Repeating and featuring a story makes a great deal of difference. How many people know about the massacre of between 500,000 and one million communists in Indonesia in 1965 and 1966? Very few. How do I know? I read it in the Times long ago. The news was there, but it wasn’t featured and wasn’t reported often enough. How many people know about the starvation of between 30 and 60 million people in China between 1959 and 1961? Not many, although the information is available and has appeared in articles and books, among them Hungry Ghosts by Jasper Becker. If the citizens of Nepal knew about the famine, the Maoist movement there would have no support. If the citizens of China knew that the famine was caused by Chairman Mao’s policies during the Great Leap Forward and not by a natural disaster, China would have a different government today. The Times still could run op-eds and magazine articles about this famine. The news would then get to China.

After the war was over, Arthur Hays Sulzberger was still a frightened fool. Leff writes, “He ended his membership in the old Spanish and Portuguese synagogue his forefathers founded because the congregation sang Hatikva at a gathering, and resigned as a trustee of Emanu-El.” (328) A distant relative of the Ochs family, Sulzberger’s in-laws, named Elsbet Midas Gerst, had written an account of her family’s flight to Holland, her years there, her capture, her 10-day train ride to Auschwitz without food or toilet facilities, and her rescue by the Soviet Army. No other complete telling of the World War II experiences of a single person had been published at that time. Other Ochs relatives sent this to Sulzberger, who forwarded it to the magazine editor with a note saying, “You will be interested in this, although I don’t suppose there is any news value in it.” (318) That was the end of that. Leff’s summary of Gerst’s account (294-95) suggests that a copy still exists. The Times could still run it in the magazine section. Perhaps some other publication (Jewish Currents?) could ask for a copy and print it.

Today, genocide is taking place in Darfur, but the Holocaust is over. However, there are people calling for the extermination of the Jews. One of them is the leader of Hezbollah, Sayyed Hassan Nasrallah, who, according to WorldNetDaily (October 23, 2002), has said “if they (Jews) all gather in Israel, it will save us the trouble of going after them worldwide.” The same Nasrallah, according to a report in The New York Sun by Pranay Gupte, spits on the ground when he mentions Jews (March 14, 2005). We are not told what he does when he is indoors. Now that Syrian forces have left Lebanon, Hezbollah may possibly become an important player in the government. The Times did not write about Nasrallah’s calls for genocide in the past, but if it turns out that he gains power, his views on the subject of Jews are quite important. A report in the Jewish Week on February 4, 2005 by its Washington correspondent, James D, Besser, says that a delegation of students from a Presbyterian seminary in San Francisco met with Hezbollah leaders in last June. The Presbyterian Church has decided to divest its holdings in companies doing business with Israel — not China or Saudi Arabia or Sudan — meaning they consider Israel the worst country on earth. The Times has given little attention to this issue.
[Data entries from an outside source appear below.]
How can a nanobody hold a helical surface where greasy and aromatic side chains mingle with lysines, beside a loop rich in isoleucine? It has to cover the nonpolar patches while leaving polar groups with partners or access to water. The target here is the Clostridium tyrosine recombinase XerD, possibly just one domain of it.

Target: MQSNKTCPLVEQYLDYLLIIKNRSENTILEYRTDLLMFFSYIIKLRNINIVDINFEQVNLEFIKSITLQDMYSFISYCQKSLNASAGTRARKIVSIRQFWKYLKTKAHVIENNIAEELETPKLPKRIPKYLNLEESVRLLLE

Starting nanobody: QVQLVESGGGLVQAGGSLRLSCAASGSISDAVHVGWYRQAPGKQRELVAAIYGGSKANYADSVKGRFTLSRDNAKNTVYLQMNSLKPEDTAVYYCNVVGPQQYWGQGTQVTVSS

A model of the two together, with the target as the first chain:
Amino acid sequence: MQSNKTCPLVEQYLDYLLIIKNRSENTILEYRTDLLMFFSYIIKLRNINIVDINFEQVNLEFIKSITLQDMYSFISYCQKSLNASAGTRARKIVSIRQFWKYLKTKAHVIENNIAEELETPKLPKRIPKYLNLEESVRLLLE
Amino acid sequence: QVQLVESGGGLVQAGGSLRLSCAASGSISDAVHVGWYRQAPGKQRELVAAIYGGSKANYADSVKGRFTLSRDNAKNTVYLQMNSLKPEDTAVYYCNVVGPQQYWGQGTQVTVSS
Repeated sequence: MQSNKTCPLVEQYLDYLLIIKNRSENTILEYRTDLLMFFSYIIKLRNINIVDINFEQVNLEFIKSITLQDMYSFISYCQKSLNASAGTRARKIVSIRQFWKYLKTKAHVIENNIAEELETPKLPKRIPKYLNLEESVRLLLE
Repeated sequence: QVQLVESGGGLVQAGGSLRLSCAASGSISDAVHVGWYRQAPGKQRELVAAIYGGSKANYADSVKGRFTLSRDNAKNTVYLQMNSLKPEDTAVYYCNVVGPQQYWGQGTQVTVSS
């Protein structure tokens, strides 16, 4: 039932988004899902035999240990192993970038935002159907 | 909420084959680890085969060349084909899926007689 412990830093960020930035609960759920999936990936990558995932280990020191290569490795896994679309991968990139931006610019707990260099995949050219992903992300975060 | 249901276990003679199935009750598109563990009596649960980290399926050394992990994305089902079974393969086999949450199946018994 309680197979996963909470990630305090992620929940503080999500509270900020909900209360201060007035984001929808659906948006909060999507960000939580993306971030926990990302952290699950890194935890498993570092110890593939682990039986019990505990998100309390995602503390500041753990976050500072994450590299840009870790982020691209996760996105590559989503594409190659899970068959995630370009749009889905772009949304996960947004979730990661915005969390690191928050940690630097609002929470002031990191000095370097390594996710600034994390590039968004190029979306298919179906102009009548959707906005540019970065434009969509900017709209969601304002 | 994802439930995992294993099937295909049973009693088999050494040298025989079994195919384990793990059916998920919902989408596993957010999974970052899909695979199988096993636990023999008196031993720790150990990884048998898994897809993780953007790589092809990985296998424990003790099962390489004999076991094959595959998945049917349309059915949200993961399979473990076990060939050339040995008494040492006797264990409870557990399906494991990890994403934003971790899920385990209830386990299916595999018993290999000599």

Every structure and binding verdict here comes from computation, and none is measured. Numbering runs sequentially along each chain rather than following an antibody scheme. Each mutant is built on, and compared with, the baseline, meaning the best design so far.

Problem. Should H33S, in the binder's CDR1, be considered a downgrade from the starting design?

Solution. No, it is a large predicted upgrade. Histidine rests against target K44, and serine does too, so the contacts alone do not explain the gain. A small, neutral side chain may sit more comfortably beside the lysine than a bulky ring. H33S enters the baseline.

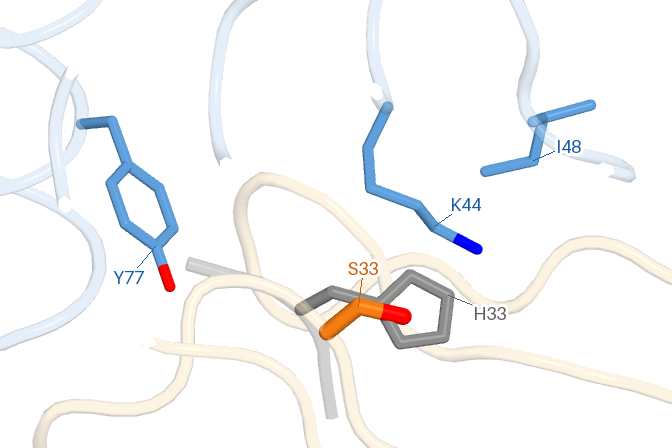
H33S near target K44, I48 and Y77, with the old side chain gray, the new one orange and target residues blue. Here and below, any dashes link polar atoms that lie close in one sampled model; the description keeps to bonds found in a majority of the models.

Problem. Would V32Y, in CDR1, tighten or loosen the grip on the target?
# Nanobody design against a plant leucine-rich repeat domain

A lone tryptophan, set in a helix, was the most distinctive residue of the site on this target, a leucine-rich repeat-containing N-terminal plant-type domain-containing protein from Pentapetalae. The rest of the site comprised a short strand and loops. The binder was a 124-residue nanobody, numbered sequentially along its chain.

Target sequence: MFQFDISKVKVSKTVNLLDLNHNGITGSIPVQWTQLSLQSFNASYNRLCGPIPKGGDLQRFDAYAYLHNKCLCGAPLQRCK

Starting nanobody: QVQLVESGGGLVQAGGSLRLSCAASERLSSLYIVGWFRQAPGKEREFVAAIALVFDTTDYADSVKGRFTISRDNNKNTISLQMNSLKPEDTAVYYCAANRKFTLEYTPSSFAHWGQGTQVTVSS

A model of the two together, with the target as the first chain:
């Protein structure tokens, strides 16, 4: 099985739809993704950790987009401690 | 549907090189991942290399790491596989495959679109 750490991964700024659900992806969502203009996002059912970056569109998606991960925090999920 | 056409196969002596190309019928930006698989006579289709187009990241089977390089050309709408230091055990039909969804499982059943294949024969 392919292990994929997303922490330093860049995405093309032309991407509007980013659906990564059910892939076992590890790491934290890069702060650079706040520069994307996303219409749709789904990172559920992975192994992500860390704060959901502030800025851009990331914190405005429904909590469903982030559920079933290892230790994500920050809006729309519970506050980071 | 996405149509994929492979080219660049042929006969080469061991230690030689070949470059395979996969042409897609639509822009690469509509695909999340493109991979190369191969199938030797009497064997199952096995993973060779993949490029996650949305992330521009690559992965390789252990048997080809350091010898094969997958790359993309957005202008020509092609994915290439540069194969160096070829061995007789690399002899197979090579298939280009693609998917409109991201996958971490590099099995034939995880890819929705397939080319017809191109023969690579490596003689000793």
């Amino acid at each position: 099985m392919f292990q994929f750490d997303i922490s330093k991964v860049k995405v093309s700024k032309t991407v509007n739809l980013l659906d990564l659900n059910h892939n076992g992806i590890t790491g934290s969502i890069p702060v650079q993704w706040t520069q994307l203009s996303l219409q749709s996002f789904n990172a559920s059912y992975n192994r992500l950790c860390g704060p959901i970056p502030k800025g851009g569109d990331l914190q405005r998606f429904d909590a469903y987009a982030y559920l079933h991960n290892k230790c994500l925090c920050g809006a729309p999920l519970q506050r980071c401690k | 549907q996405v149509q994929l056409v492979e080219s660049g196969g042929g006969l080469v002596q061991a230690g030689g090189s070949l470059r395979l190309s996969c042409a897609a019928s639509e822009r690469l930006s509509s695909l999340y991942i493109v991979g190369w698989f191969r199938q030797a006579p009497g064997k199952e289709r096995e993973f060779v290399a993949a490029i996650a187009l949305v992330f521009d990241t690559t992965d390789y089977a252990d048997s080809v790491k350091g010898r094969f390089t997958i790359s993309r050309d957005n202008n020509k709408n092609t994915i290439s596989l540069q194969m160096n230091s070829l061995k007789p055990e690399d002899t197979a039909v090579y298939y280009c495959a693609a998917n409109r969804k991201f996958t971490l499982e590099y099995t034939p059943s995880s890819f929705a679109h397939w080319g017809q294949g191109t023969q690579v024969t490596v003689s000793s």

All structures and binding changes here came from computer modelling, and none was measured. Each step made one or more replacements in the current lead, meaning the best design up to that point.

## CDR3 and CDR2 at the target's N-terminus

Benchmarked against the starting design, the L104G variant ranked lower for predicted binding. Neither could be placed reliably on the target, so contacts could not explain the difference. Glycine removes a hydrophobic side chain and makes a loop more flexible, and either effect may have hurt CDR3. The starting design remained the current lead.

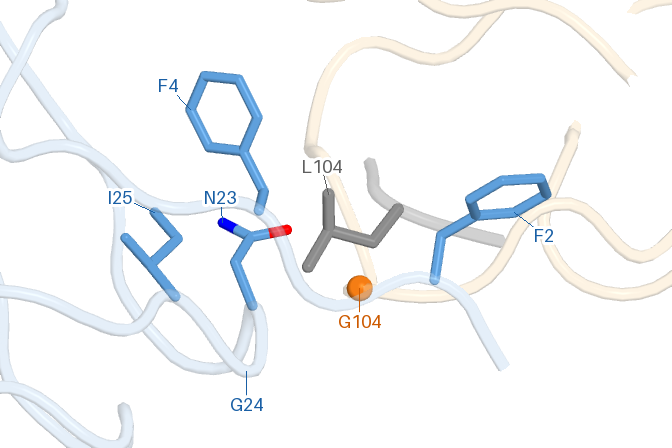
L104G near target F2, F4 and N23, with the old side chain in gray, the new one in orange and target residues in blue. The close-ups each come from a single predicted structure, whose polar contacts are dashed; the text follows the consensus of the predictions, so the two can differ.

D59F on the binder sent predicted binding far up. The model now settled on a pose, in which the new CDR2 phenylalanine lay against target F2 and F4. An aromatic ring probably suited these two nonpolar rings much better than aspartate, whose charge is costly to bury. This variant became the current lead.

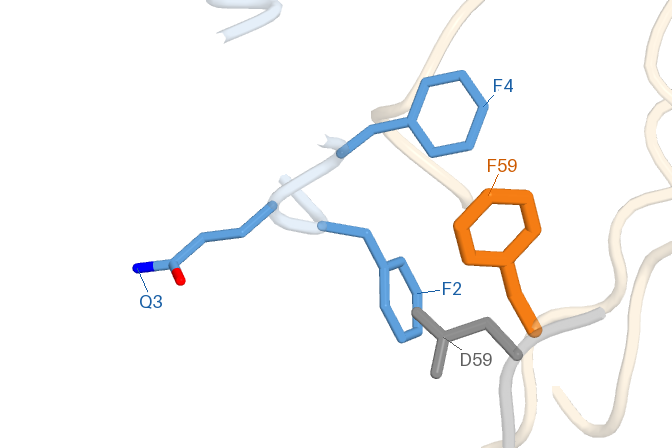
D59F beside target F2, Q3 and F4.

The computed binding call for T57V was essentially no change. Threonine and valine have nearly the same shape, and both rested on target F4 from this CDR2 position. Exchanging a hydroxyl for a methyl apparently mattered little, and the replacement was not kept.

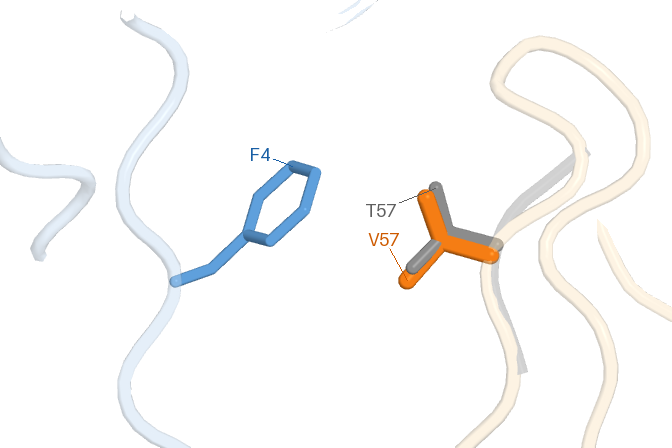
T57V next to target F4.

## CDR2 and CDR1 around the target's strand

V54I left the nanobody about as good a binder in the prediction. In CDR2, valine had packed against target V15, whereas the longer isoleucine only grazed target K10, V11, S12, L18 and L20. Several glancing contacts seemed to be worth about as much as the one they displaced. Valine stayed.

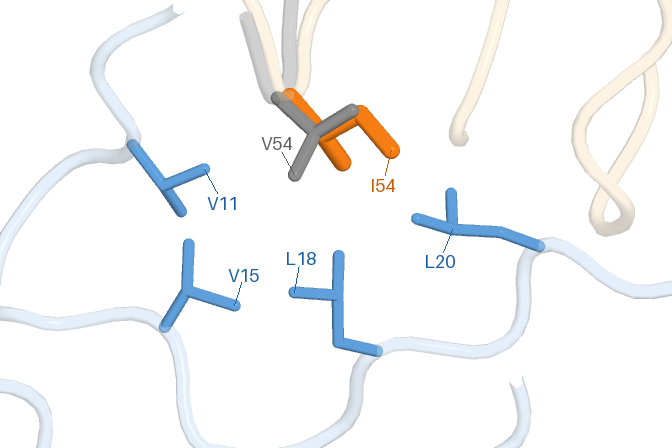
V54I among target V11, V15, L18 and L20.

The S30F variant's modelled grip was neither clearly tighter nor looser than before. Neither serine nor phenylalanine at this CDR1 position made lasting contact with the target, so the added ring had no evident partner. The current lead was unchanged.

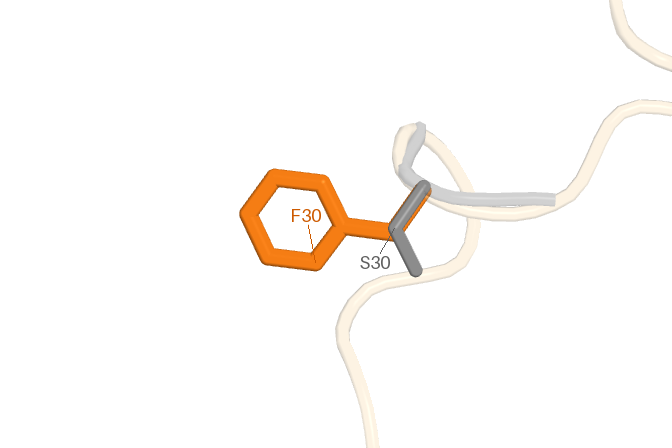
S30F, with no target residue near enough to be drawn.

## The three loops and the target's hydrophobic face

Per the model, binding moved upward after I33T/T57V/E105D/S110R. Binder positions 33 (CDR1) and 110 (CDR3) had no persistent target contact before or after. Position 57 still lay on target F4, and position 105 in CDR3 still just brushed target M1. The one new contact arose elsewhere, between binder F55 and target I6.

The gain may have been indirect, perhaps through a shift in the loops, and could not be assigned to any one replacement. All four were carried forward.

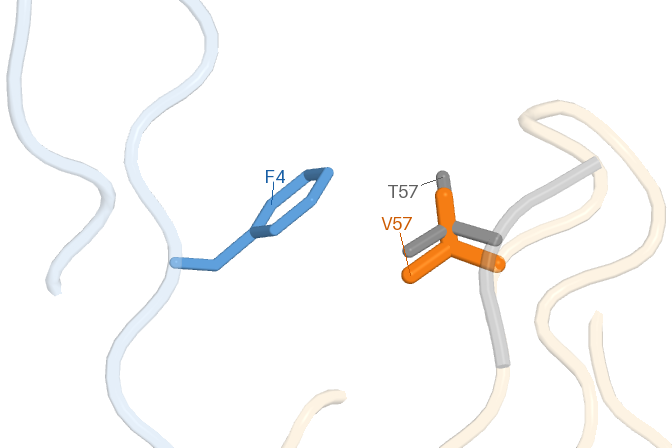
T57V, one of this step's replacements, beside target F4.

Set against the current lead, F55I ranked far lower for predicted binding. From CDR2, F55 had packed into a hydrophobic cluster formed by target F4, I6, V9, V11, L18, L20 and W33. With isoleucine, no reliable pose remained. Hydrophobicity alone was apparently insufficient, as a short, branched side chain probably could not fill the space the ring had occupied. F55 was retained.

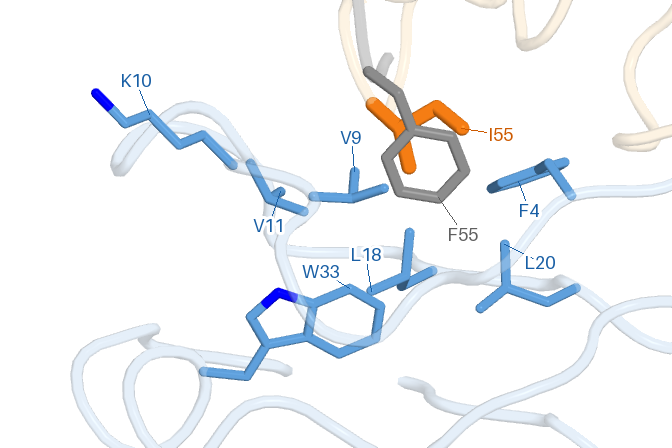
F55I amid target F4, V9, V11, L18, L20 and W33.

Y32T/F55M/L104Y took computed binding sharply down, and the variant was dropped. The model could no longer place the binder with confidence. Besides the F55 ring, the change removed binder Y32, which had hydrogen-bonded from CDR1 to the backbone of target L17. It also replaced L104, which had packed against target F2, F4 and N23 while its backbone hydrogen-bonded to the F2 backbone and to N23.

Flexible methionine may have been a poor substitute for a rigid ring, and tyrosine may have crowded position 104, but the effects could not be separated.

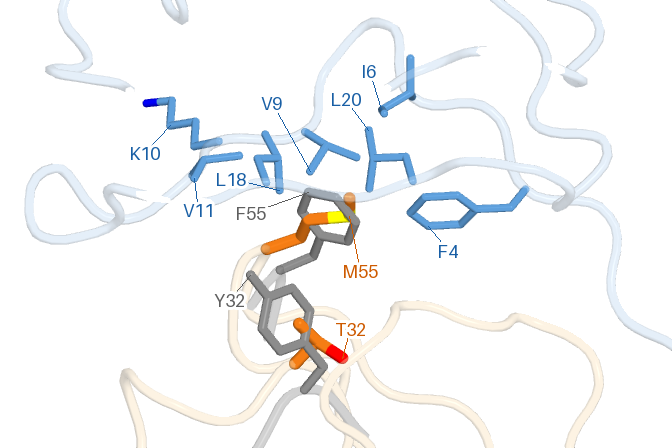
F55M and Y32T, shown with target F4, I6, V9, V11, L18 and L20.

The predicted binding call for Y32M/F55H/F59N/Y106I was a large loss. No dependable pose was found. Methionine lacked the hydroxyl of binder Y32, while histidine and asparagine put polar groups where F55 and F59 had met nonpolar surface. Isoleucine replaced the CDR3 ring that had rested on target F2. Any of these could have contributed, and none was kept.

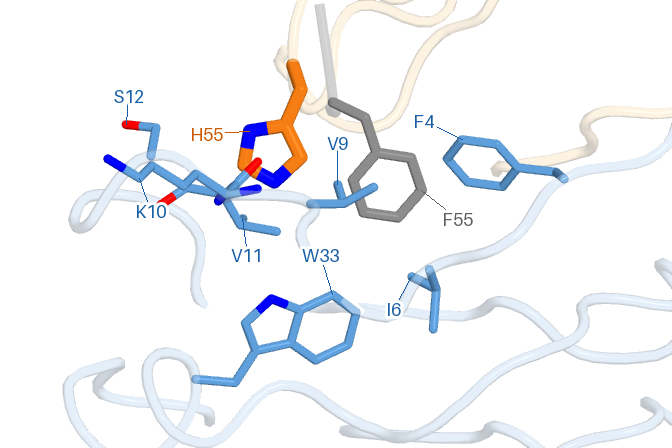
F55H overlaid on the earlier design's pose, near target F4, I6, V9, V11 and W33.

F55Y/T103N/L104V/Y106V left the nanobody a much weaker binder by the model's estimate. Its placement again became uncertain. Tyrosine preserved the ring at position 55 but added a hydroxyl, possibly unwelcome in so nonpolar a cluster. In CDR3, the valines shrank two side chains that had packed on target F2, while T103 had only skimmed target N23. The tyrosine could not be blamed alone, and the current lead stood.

Perhaps a change has taken place. An editorial on April 22, 2005, entitled “Crosses, Crescents and Stars” refers to the fact that Israel is the only nation on earth that may not join the International Federation of Red Cross and Red Crescent Societies. The issue is in the news because the American Red Cross is exerting pressure to end Israel’s isolation. But maybe there is another reason for the appearance of this editorial. Could it be a response to Laurel Leff’s book?

A version of this review appeared in the March/April 2006 issue of Jewish Currents.